SEXTO.- No ha lugar a la imposición de costas, siguiendo el criterio mantenido por ésta y otras Audiencias en atención a la naturaleza de las pretensiones planteadas en materia matrimonial y paterno-filial.
Vistos los preceptos legales y la doctrina jurisprudencial citada y demás de general y pertinente aplicación,
Fallo
En atención a todo lo expuesto, la Sección Décima de la Audiencia Provincial de Valencia, en nombre de Su Majestad del Rey
Ha decidido:
PRIMERO .- Se desestima el recurso de apelación interpuesto por D. Felix contra la sentencia dictada el 16 de marzo de 2011 por el Juzgado de Primera Instancia nº 1 de Sagunto en Procedimiento de Divorcio Contencioso 591/2010 .
SEGUNDO.- Se estima parcialmente el recurso de apelación interpuesto por Dña. Macarena contra la sentencia dictada el 16 de marzo de 2011 por el Juzgado de Primera Instancia nº 1 de Sagunto en Procedimiento de Divorcio Contencioso 591/2010 .
TERCERO.- Se revoca la citada resolución y, en su lugar
A) Se estima parcialmente la demanda de Dña. Macarena contra D. Felix en el sentido de condenar a D. Felix al abono de una pensión de alimentos a favor de su hijo mayor de edad Octavio por importe de 200 euros mensuales, pagaderos en las mismas condiciones y con los mismos incrementos que la sentencia de instancia ha fijado en relación con la pensión alimenticia de sus dos hermanos menores.

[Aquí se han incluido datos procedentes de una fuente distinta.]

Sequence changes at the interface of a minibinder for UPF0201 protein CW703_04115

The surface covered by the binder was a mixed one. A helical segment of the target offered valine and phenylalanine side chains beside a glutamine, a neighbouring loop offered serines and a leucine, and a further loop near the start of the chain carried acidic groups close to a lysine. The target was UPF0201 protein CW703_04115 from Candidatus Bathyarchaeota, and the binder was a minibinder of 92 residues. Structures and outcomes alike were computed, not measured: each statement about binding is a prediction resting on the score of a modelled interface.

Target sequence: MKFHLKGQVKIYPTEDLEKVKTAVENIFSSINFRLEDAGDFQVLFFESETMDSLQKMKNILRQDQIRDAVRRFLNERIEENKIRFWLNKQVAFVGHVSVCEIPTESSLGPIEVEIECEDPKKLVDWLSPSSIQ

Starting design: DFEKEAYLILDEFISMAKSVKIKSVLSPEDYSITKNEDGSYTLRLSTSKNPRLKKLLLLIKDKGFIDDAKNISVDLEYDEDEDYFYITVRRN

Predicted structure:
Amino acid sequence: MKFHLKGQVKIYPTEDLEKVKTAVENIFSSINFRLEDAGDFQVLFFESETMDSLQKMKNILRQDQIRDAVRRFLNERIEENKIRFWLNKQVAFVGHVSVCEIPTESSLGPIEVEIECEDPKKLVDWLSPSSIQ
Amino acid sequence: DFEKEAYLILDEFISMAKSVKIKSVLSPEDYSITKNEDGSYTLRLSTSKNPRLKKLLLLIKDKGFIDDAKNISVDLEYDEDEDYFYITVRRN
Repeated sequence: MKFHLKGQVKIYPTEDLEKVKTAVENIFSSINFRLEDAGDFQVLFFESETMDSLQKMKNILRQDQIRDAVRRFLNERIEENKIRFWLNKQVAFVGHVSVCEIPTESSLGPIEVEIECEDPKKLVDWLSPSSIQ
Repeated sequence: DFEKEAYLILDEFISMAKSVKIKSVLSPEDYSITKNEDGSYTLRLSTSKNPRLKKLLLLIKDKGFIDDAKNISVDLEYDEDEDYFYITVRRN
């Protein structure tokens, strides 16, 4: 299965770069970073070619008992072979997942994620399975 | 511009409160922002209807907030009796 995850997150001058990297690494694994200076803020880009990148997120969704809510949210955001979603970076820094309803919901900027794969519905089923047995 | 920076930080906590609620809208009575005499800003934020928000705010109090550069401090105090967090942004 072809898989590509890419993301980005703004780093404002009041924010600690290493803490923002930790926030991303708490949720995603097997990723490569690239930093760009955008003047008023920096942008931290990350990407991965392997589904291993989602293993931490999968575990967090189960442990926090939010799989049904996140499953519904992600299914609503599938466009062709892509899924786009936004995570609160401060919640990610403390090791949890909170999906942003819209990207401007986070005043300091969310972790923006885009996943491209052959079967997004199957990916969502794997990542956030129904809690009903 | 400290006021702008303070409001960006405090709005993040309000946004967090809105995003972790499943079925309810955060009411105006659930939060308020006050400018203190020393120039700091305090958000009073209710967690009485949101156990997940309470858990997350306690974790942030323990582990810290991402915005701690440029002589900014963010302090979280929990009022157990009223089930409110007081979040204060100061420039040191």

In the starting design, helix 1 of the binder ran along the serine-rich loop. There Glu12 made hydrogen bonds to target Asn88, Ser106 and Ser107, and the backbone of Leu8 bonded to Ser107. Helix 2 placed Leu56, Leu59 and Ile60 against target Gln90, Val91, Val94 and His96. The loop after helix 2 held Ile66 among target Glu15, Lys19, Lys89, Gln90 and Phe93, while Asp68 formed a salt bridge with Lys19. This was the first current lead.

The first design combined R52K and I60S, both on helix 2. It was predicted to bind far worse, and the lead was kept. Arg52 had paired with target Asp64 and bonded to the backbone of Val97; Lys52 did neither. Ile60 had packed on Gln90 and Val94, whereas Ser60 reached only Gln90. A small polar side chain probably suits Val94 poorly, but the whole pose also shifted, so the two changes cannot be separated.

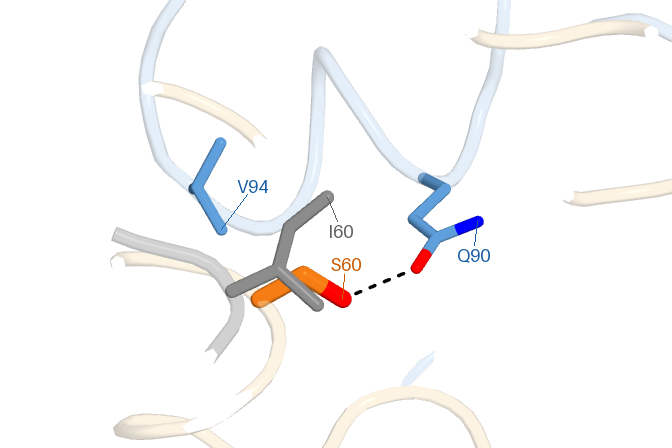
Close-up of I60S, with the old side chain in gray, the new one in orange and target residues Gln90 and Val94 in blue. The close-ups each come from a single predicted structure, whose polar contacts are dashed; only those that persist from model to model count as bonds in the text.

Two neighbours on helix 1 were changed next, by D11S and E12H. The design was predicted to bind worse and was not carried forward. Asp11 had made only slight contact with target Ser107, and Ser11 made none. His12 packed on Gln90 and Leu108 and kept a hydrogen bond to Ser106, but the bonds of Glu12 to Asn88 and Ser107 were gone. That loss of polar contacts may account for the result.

B) se confirma la sentencia de instancia en todos los demás pronunciamientos
CUARTO.-
No se imponen las costas de esta alzada a ninguno de los apelantes
Contra la presente resolución cabe interponer recurso de casación por interés casacional siempre que concurran las causas y se cumplimenten las exigencias del artículo 477 de la Ley de Enjuiciamiento Civil y, en su caso, y acumuladamente con al anterior, recurso extraordinario por infracción procesal, en un solo escrito, ante ésta Sala, en el plazo de veinte días , contados desde el siguiente a su notificación, adjuntando el depósito preceptivo para recurrir establecido en la Disposición Adicional Decimoquinta de la Ley Orgánica 1/2009, de 3 de noviembre ; salvo que tenga reconocido el derecho a la asistencia jurídica gratuita.

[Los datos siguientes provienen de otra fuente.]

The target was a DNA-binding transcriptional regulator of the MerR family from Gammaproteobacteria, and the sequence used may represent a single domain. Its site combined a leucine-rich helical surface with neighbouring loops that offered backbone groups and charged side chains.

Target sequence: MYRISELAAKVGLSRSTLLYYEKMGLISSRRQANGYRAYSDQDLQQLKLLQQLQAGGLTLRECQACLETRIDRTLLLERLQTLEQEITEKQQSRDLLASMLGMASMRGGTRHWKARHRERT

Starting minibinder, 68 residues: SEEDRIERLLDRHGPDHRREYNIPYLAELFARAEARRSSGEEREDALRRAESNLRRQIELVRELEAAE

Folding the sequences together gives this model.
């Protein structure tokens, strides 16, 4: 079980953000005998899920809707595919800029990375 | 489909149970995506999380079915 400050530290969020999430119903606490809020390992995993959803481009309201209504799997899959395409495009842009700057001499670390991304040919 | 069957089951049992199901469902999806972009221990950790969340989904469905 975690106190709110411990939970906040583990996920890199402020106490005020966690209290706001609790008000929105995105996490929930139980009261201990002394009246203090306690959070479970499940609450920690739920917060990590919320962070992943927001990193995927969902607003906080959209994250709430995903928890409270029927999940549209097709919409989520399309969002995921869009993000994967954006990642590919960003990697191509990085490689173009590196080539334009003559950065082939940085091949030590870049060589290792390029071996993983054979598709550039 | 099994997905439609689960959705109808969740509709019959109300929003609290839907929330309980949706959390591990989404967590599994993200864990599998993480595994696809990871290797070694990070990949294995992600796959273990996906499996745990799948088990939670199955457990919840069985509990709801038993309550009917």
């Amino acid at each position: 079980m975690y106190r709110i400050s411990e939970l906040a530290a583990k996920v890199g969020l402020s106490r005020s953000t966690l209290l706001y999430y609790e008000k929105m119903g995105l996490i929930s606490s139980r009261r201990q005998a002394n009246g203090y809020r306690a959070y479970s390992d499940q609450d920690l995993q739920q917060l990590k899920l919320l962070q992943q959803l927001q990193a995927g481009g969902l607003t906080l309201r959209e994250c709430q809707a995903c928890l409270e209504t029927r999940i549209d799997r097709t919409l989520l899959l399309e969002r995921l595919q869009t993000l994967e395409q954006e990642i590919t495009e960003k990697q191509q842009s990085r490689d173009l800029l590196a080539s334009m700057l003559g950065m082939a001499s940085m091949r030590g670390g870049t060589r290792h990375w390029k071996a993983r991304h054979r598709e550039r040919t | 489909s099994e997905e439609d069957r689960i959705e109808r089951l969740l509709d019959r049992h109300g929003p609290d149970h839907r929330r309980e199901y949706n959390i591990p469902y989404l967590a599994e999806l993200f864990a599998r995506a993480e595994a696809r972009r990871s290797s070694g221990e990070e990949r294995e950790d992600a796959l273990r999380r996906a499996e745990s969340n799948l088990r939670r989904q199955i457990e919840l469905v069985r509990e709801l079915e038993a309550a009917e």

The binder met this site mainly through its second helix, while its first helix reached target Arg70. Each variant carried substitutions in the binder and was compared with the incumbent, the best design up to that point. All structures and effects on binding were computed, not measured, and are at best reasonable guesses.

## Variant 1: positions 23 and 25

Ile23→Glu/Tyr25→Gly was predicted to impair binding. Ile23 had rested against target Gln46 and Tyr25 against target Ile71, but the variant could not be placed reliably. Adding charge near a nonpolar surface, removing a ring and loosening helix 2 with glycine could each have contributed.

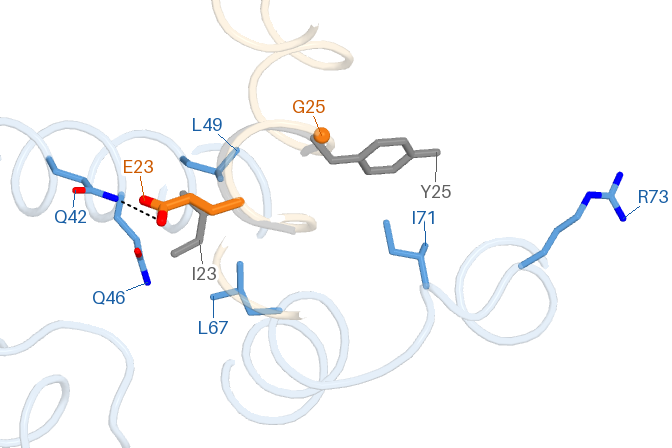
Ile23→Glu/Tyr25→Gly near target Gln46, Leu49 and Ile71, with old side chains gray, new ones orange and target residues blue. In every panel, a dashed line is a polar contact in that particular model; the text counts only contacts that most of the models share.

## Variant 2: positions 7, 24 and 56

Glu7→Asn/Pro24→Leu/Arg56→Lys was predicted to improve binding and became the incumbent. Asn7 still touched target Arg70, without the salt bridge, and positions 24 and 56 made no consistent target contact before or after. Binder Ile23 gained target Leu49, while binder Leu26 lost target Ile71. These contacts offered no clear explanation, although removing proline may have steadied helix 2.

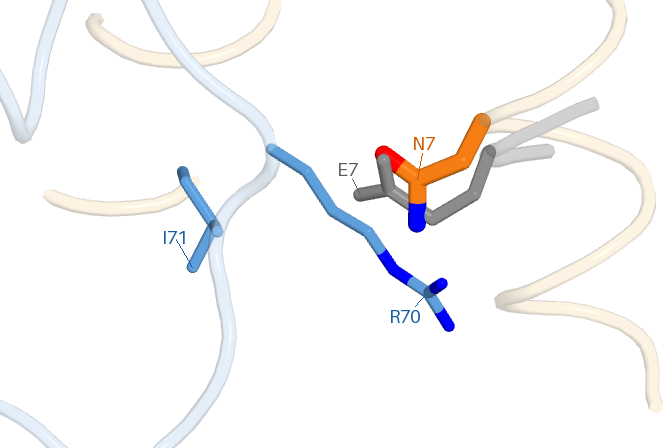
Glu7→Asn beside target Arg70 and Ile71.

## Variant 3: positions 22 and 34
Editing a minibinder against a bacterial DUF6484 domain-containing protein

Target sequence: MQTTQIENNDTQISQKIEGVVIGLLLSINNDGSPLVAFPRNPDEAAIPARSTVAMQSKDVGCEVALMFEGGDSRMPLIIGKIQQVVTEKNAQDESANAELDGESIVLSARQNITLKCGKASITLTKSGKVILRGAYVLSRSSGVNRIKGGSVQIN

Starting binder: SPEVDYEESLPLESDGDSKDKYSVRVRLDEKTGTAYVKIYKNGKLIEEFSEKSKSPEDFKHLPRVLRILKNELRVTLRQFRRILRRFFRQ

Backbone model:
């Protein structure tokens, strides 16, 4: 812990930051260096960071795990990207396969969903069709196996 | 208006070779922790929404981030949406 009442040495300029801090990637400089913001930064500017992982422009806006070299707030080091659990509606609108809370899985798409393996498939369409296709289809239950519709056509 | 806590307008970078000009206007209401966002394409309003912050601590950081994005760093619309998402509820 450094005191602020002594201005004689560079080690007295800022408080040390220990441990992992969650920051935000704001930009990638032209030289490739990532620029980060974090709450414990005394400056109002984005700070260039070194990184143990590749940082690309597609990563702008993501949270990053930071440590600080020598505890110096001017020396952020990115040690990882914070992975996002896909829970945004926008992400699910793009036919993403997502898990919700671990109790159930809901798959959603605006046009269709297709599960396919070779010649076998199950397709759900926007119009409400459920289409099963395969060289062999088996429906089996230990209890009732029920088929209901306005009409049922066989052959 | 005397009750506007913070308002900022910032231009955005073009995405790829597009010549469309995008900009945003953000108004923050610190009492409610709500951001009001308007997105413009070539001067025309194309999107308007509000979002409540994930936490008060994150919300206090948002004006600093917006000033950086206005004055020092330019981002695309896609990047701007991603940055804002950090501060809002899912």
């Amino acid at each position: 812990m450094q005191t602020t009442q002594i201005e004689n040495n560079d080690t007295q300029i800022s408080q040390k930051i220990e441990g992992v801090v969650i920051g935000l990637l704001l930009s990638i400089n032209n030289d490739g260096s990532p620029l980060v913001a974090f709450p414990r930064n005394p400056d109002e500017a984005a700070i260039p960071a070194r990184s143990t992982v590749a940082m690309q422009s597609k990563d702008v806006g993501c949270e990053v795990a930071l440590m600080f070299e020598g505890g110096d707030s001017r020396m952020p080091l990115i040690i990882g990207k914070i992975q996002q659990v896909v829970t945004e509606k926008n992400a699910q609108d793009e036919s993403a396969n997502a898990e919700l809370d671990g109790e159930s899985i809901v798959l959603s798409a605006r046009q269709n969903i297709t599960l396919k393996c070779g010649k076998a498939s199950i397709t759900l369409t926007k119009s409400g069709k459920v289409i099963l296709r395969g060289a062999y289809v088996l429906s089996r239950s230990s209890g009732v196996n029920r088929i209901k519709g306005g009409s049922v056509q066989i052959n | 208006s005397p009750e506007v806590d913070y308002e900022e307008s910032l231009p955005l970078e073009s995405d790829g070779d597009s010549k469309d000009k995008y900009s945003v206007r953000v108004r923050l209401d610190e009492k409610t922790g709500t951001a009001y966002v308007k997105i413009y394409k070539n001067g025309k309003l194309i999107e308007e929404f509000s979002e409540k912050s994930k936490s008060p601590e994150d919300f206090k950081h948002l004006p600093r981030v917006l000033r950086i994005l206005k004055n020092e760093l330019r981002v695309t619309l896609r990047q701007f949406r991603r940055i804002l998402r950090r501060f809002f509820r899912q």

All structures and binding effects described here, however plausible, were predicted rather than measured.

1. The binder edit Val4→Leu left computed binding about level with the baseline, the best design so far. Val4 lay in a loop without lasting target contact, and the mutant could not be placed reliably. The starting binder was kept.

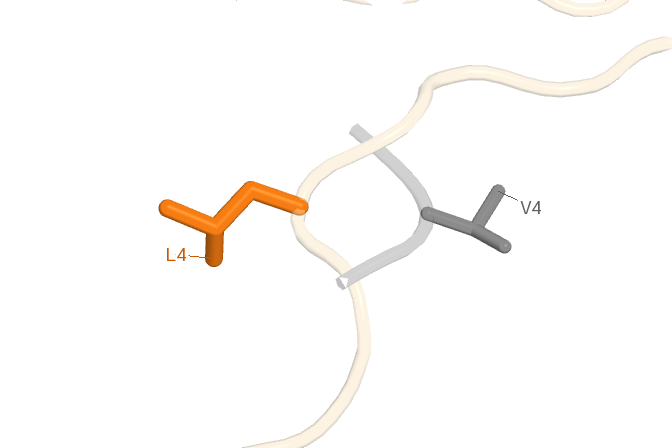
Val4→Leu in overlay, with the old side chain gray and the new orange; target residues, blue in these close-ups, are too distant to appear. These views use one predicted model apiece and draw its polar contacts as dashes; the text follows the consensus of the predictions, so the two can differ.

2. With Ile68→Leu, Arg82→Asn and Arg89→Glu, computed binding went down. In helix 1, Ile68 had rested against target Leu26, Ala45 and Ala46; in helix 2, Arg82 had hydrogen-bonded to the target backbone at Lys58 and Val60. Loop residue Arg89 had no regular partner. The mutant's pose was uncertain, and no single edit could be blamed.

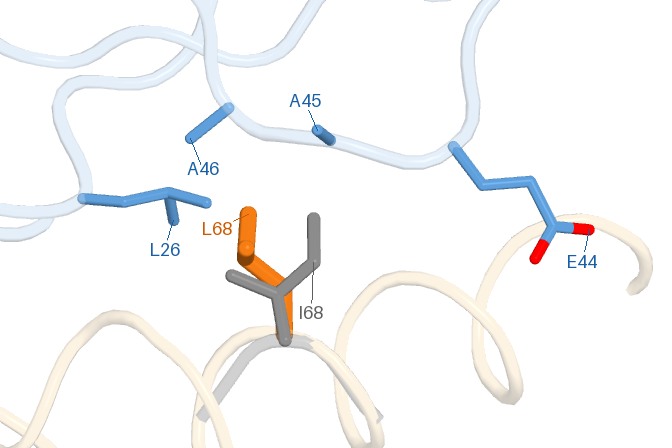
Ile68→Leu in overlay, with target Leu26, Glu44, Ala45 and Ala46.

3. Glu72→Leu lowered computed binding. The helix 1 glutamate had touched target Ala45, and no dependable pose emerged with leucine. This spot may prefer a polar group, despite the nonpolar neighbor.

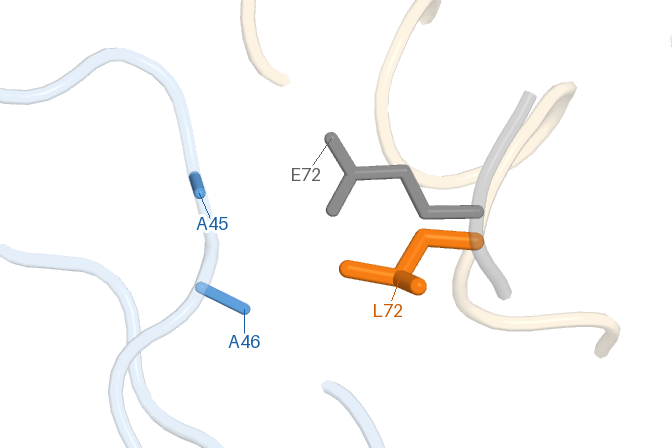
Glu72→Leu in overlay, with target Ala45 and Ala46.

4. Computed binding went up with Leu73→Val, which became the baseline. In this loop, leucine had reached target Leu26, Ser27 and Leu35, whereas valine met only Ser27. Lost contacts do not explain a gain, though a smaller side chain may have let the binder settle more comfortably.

Así por esta nuestra Sentencia, de la que se unirá certificación al rollo, lo pronunciamos, mandamos y firmamos.
PUBLICACIÓN.- Que la anterior sentencia ha sido leída y publicada por el Ilmo. Sr. Magistrado que la dicto, estando celebrando Audiencia Pública la Sección Décima de la Audiencia Provincial en el día de la fecha. Doy fe.